Conditional Cash Transfer in Honduras
- Children
- Students
- Enrollment and attendance
- Cash transfers
- Conditional cash transfers
Policy issue
Over the past decade, many developing countries, energized by initiatives such as the United Nations Millennium Development Goals, which call for achieving universal primary education by 2015, have expanded primary school access. Many countries, like Honduras, have achieved very high rates of primary school enrollment. However, student attendance on a day-to-day basis remains a challenge because families can face opportunity costs in sending their children to school. Both enrollment and attendance issues are thought to be more pronounced among girls, low income families, and older children, because families might be less willing to invest in their daughters than their sons because of future returns, low income families are more immediately cash constrained, and older children have the potential to earn more. Conditional cash transfer programs have proven effective at improving education outcomes in some settings (notably Mexico's PROGRESA/Oportunidades program); however, little is known about their impact on these specific segments of the population.
Context of the evaluation
Honduras is the second poorest country in Central America, and suffers from both an extremely unequal income distribution, as well as high underemployment.1 The program targeted 70 of the poorest municipalities in Honduras. For those municipalities in the treatment group, cash transfers were made available for children aged 6-12, who had not yet completed 4th grade. Though the average primary school enrollment rate in Honduras is above 90 percent, of the children who were eligible for this program, only 65 percent on average were attending school. Additionally, 10 percent of the eligible children were working outside of the home and 14 percent were working inside the home.
The Programa de Asignación Familiar (PRAF), or Family Allowances Program, was started in the early 1990s to distribute cash subsidies to families with children in early primary school as well as pregnant mothers. Subsidies were conditioned on regular school attendance and health center visits. The program was re-launched as PRAF-II in the late 1990s in order to address some of the weaknesses of the existing program. PRAF-II featured stricter enforcement of the conditionalities of subsidy distribution, direct investments in schools and health centers to complement the distribution of cash to families, improved poverty targeting mechanisms, and an evaluation embedded in the program roll-out.
Details of the intervention
Under PRAF-II eligible families could receive two kinds of cash transfers. An education transfer of 812 Lempiras/year (about US$50) was available to families with children ages 6 to 12 who were enrolled and regularly attended grades 1-4. A health transfer of 644 Lempiras/year (about US$40) was available to families with children under 3 and pregnant mothers who regularly attended health centers. In practice, school enrollment (but not attendance) was enforced as a condition of the payments, while no health benefits were suspended for failure to attend health centers.

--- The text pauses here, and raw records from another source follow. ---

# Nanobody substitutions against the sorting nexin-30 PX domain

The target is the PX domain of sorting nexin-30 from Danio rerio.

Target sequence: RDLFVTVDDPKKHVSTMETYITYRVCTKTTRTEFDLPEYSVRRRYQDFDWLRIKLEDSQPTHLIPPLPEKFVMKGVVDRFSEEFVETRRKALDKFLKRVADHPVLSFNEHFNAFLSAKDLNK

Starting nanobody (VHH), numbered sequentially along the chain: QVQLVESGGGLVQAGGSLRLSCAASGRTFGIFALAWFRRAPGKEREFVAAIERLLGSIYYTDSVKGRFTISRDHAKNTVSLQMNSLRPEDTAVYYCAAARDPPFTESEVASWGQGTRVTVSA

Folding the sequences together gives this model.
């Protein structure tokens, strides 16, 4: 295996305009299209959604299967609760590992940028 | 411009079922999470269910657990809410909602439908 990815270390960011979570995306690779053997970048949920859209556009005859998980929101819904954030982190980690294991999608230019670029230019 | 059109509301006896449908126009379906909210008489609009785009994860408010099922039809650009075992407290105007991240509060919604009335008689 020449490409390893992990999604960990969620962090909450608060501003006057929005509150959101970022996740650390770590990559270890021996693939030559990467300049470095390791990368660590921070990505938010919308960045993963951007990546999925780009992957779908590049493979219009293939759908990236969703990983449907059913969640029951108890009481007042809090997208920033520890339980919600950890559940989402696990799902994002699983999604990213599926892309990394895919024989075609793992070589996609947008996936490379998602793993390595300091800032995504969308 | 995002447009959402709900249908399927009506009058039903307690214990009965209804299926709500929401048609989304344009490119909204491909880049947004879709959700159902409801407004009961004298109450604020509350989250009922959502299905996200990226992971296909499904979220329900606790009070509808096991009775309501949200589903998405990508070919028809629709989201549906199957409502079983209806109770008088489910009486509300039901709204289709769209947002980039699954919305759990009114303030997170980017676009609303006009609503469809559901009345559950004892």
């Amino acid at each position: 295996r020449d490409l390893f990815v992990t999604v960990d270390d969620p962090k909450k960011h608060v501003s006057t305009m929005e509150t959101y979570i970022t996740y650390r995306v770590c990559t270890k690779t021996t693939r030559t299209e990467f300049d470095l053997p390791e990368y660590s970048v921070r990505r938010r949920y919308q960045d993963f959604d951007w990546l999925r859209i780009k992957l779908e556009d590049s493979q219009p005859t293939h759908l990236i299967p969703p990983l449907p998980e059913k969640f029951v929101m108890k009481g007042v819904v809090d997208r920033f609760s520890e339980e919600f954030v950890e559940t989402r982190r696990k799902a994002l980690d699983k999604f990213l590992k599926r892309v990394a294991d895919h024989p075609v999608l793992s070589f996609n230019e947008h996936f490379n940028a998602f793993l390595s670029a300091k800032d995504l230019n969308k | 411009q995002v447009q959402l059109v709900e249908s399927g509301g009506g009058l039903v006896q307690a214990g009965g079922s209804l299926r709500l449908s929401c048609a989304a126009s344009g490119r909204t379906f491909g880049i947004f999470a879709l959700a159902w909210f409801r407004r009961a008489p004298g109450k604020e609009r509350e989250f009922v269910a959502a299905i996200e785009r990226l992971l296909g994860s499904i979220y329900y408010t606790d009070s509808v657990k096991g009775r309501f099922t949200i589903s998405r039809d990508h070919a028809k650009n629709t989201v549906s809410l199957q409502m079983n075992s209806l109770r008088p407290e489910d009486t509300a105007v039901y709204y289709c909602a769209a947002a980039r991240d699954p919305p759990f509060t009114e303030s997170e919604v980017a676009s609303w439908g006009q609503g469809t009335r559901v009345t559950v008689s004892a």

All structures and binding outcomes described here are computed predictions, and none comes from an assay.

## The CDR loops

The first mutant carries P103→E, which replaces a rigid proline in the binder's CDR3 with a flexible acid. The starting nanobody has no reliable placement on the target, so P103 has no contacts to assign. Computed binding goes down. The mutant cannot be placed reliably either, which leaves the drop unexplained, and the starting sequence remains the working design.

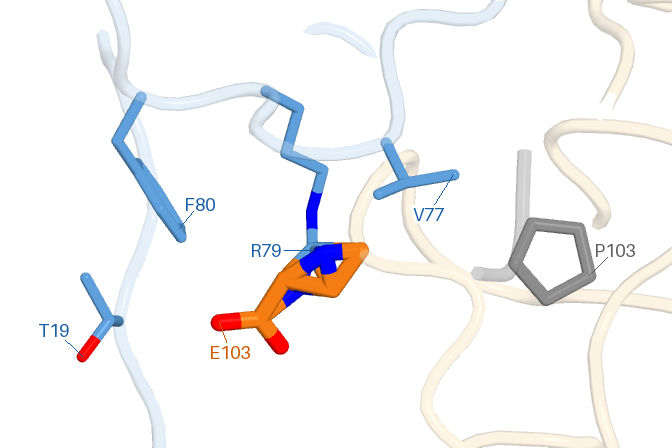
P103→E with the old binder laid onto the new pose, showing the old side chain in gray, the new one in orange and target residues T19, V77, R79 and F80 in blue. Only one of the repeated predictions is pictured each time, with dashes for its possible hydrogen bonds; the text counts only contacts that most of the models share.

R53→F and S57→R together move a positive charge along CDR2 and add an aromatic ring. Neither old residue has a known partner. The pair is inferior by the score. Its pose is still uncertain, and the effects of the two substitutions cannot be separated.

PRAF-II also planned to give cash transfers to schools and health centers of US$4,000 and US$6,000 respectively . However, the distribution of these funds was extremely limited in practice, mostly due to legal hurdles in forming community groups authorized to administer funds.
To target the program, municipalities were ranked based on average height-for-age scores of first graders, and the bottom 70 municipalities were selected for inclusion. The municipalities were then randomly allocated into four groups:
- Group 1 families received health and education transfers
- Group 2 families received health and education transfers; schools and health centers received transfers
- Group 3 only schools and health centers received transfers
- Group 4 served as a comparison
Results and policy lessons
For all children eligible to receive the education transfer, school enrollment increased by 12 percent and reduced child labor by 30 percent and work inside the home by 29 percent.

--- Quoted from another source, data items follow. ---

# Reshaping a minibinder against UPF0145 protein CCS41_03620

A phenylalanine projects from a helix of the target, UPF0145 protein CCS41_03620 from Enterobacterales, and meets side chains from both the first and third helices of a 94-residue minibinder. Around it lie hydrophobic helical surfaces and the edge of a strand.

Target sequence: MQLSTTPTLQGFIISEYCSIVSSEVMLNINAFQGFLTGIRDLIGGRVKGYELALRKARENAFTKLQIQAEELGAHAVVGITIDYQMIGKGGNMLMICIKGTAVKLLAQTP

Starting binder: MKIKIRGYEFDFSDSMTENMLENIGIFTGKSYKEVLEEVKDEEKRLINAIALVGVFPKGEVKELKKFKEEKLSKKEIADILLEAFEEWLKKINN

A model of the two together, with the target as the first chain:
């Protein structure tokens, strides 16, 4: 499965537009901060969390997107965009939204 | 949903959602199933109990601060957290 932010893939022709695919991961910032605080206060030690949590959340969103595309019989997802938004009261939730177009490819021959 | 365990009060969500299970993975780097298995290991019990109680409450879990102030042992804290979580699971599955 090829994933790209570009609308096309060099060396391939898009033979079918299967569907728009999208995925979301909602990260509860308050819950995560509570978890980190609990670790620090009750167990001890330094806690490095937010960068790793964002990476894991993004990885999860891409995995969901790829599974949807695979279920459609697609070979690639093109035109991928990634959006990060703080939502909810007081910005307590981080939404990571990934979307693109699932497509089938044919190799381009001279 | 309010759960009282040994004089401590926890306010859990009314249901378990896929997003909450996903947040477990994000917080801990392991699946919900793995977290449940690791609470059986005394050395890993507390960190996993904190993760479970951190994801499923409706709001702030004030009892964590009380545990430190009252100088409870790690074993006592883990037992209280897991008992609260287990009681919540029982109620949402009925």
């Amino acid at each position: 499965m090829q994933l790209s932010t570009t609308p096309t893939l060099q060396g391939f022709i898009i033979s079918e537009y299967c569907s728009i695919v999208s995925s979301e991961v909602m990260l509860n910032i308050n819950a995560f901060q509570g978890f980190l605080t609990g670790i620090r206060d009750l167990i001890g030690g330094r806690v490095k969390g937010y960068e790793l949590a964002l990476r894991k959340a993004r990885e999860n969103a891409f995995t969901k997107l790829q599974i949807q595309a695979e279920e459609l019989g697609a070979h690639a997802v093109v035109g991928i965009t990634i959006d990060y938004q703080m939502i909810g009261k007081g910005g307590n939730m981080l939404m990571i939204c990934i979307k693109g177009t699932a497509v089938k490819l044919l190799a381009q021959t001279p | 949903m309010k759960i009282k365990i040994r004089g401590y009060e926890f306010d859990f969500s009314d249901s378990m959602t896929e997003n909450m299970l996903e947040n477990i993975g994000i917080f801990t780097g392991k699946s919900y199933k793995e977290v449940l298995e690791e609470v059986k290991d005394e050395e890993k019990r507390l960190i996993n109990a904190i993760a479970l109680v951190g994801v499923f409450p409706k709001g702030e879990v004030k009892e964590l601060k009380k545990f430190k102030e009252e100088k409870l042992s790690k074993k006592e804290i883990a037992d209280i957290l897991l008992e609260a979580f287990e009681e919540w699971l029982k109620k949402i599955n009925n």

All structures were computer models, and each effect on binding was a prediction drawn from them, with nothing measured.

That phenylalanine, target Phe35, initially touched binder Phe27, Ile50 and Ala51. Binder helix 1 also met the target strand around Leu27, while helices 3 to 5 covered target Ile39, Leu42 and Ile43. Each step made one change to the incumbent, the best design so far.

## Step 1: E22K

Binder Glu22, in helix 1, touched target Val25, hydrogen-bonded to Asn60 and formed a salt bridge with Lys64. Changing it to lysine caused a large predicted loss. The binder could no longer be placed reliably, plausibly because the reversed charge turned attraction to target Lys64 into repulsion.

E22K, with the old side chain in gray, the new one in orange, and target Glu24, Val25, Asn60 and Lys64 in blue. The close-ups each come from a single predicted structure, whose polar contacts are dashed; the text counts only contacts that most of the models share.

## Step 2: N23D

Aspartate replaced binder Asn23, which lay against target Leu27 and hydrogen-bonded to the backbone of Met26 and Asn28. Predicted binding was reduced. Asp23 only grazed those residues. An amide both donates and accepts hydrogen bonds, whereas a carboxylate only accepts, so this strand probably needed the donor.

Gender: The program had different impacts on the work patterns of boys and girls. Boys who received the transfer worked less outside of the home, while girls who received the transfer worked less inside the home.

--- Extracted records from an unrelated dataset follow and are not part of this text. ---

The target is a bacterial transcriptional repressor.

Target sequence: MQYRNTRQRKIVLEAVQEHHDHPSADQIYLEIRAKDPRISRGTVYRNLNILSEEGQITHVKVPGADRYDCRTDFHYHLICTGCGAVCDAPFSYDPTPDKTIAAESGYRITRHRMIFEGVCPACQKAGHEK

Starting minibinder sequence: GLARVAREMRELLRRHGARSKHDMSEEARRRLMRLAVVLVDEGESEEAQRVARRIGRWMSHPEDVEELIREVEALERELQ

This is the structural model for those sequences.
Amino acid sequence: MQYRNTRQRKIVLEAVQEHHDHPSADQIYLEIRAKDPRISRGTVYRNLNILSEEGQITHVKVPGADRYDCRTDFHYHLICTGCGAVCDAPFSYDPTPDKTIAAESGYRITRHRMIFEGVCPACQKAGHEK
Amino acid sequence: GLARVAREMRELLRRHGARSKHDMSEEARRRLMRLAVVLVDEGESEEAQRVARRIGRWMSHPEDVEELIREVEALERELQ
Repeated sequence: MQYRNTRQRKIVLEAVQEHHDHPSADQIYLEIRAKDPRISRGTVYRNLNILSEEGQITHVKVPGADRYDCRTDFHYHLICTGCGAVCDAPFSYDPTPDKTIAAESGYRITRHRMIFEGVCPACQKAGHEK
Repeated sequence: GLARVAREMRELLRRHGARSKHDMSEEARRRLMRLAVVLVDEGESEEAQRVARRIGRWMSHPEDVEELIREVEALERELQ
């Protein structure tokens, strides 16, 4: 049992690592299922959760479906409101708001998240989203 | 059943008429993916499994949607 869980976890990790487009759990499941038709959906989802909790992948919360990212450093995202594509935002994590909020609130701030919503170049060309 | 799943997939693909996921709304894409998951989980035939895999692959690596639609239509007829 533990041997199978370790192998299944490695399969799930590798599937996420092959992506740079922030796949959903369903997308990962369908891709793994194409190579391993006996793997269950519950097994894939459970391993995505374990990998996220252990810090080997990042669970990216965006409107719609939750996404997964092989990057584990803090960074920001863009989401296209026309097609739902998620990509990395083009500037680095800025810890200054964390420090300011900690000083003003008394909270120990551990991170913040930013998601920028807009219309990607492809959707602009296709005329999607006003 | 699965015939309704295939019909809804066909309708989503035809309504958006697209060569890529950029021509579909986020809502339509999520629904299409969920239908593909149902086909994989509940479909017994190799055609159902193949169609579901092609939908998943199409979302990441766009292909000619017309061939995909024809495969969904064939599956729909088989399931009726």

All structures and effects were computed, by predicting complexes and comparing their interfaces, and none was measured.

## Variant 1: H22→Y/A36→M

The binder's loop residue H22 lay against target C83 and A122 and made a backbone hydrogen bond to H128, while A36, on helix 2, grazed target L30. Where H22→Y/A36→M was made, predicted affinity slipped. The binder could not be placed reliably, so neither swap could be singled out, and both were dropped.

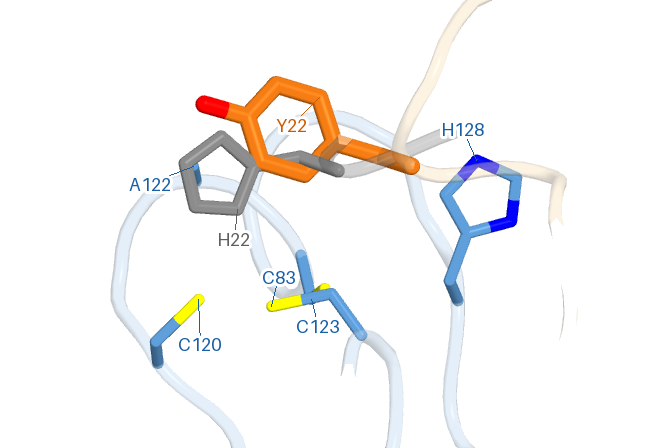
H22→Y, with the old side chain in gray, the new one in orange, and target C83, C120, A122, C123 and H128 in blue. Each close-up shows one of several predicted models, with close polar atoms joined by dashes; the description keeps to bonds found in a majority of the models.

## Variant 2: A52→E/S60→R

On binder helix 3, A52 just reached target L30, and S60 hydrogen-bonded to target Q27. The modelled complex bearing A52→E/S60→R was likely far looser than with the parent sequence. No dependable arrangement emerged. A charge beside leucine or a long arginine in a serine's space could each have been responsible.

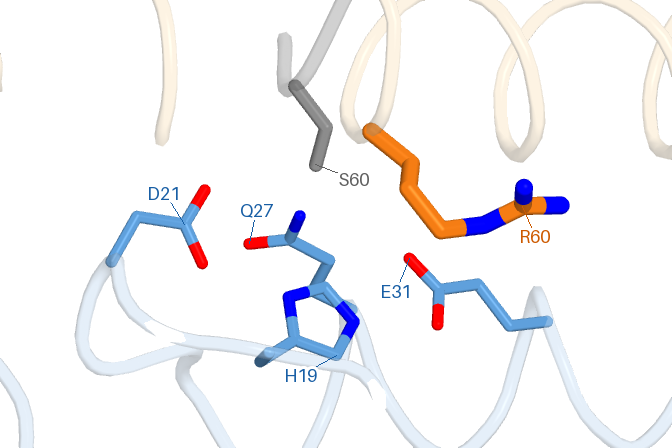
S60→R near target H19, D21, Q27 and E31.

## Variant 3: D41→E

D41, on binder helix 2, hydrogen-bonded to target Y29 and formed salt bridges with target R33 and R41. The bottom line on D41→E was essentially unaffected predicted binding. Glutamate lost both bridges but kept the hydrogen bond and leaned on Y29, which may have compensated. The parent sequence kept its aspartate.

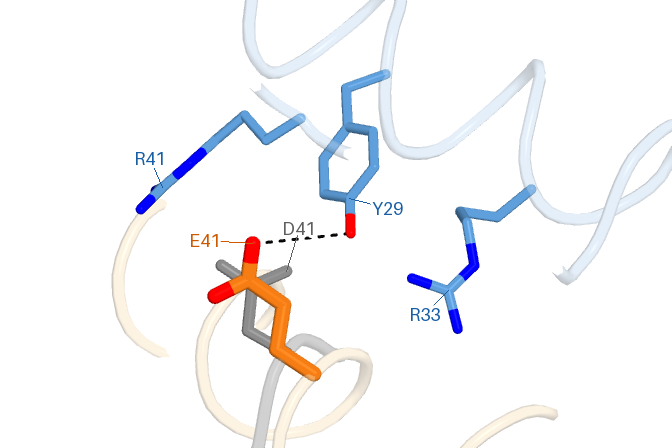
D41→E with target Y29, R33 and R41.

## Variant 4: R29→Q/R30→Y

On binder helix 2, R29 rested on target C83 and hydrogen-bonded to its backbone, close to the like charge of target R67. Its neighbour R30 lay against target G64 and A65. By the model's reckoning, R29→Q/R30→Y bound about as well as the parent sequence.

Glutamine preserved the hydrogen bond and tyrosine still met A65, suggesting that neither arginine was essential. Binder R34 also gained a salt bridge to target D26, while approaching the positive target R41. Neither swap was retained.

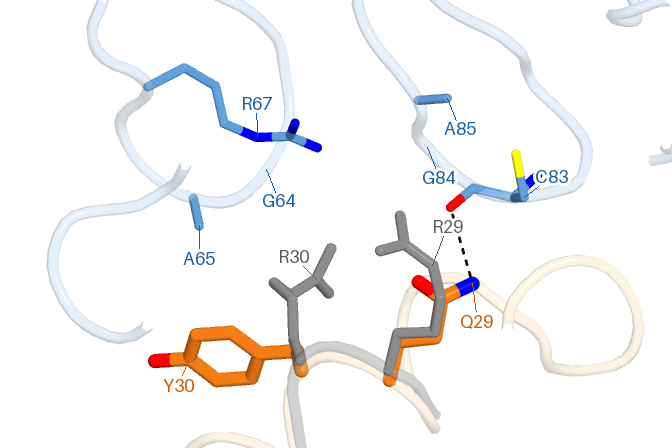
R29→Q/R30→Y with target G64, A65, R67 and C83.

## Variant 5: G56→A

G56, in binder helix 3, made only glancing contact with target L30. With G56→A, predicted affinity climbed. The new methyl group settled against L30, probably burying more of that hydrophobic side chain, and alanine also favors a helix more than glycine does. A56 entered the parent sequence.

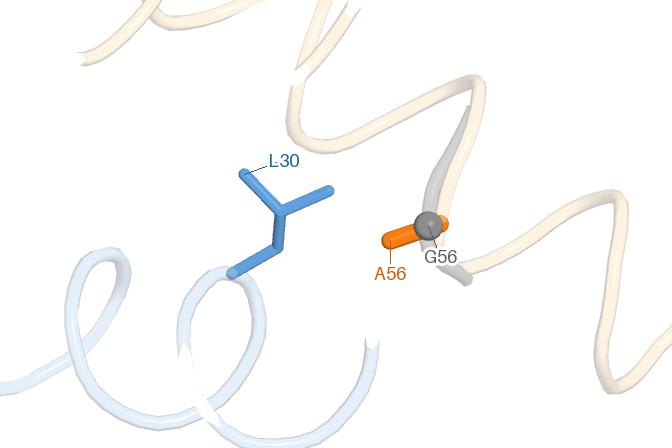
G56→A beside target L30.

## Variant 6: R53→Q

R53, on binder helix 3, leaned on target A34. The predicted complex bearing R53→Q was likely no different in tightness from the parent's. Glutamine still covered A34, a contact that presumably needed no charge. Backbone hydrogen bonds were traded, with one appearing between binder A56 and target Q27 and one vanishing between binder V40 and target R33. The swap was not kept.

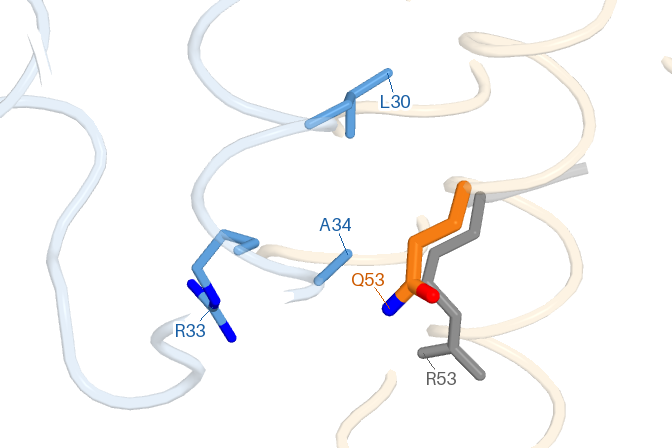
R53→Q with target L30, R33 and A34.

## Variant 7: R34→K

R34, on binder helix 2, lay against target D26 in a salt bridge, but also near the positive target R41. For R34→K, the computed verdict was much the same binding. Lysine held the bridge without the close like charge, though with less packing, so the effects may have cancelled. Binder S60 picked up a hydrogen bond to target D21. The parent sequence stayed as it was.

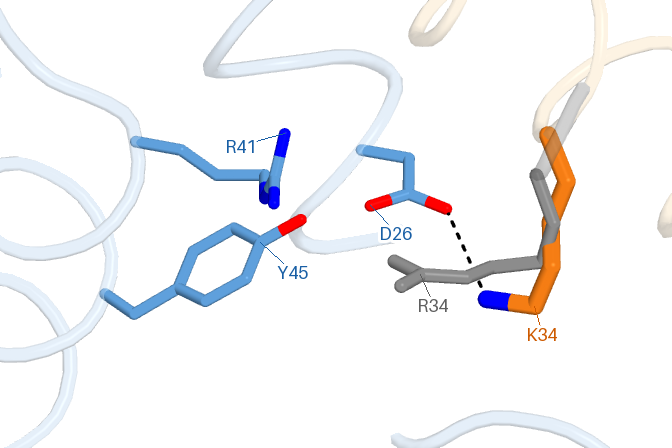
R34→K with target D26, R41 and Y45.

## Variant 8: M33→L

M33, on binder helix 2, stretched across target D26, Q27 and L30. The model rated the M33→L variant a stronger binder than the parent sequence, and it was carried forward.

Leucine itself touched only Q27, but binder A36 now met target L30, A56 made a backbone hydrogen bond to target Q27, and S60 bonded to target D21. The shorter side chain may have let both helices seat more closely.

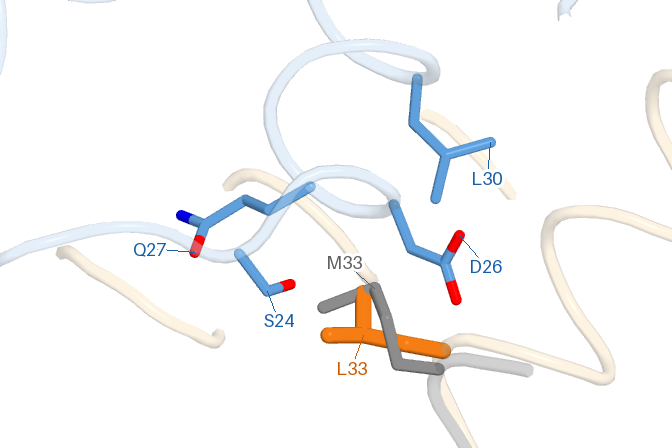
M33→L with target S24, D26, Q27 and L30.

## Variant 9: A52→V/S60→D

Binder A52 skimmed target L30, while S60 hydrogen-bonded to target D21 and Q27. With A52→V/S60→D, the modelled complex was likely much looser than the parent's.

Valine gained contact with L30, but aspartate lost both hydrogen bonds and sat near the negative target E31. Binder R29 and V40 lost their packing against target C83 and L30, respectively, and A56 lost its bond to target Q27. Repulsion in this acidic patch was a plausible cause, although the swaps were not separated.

Lowest income families: The impacts of the program were highest among the lowest income families. Child height-for-age was used as a poverty proxy to determine which municipalities would be eligible for the CCT program. This same proxy was used to determine the poorest households within the municipalities. Among the bottom forty percent of households, enrollment increased by 16 to 32 percent, child labor decreased by 50 to 55 percent, and work inside the home decreased by 38 to 46 percent.
The program achieved these results despite transferring relatively small sums of money. PRAF-II transfers amounted to only 9 percent of per capita household expenditures, compared to other cash transfer programs, such as Nicaragua’s Red de Protección Social, which amounted to 27 percent of household expenditures.